**Activity**
Copy out each line in the listing below where the word "transcriptional" appears.

**Dataset entries**
^^^^^^^^^^^^^^^^

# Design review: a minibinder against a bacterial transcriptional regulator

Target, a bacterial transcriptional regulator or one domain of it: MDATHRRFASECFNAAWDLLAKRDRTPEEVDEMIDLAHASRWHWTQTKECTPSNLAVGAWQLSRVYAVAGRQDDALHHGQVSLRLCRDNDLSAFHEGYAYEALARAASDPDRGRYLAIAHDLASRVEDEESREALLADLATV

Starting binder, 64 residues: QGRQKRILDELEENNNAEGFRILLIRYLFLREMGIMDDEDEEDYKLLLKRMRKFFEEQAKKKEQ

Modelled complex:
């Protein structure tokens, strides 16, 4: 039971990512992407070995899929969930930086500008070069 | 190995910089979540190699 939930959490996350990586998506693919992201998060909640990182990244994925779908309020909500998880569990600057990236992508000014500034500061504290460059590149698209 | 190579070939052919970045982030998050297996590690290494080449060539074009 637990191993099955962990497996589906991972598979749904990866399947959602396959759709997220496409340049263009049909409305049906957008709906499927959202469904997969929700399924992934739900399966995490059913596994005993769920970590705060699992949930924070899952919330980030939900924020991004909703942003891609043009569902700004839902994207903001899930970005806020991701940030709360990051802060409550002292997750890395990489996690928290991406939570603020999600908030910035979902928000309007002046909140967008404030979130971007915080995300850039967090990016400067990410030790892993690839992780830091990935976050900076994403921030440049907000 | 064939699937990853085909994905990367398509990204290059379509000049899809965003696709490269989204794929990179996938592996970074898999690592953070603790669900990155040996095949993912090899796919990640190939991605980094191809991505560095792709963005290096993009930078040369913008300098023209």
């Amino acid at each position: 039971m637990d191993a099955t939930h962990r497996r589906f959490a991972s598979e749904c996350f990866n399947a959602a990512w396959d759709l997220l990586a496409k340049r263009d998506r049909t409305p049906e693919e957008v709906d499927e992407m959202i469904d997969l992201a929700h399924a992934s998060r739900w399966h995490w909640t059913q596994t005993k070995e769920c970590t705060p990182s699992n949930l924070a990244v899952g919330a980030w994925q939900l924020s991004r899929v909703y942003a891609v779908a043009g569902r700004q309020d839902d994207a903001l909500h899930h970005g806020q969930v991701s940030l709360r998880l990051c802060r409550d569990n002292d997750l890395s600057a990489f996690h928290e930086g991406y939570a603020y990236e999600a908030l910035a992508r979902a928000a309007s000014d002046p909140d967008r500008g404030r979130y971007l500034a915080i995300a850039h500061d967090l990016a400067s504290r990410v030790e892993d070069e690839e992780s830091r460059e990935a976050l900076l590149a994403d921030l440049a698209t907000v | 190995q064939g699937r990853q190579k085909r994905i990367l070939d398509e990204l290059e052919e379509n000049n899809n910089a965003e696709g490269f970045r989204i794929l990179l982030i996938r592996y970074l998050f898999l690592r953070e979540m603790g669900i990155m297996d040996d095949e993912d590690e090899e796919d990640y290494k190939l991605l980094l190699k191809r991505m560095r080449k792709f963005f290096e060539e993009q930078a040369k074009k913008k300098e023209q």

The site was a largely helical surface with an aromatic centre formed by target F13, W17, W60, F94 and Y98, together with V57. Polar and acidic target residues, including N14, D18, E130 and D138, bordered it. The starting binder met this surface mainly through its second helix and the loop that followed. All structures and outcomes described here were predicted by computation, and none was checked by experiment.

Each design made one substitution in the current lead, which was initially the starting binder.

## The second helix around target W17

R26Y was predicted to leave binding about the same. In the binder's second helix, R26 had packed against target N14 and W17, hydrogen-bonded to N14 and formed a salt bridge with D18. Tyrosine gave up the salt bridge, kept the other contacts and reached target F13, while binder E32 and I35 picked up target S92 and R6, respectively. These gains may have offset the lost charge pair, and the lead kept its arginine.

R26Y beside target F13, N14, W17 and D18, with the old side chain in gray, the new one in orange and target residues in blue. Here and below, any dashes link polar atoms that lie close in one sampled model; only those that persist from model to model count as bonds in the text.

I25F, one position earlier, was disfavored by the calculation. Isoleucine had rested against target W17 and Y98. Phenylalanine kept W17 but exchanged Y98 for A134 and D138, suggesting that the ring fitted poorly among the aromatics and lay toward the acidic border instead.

^^^^^^^^^^^^^^^^

**Solution below**
# Design review: a minibinder against a bacterial transcriptional regulator
Target, a bacterial transcriptional regulator or one domain of it: MDATHRRFASECFNAAWDLLAKRDRTPEEVDEMIDLAHASRWHWTQTKECTPSNLAVGAWQLSRVYAVAGRQDDALHHGQVSLRLCRDNDLSAFHEGYAYEALARAASDPDRGRYLAIAHDLASRVEDEESREALLADLATV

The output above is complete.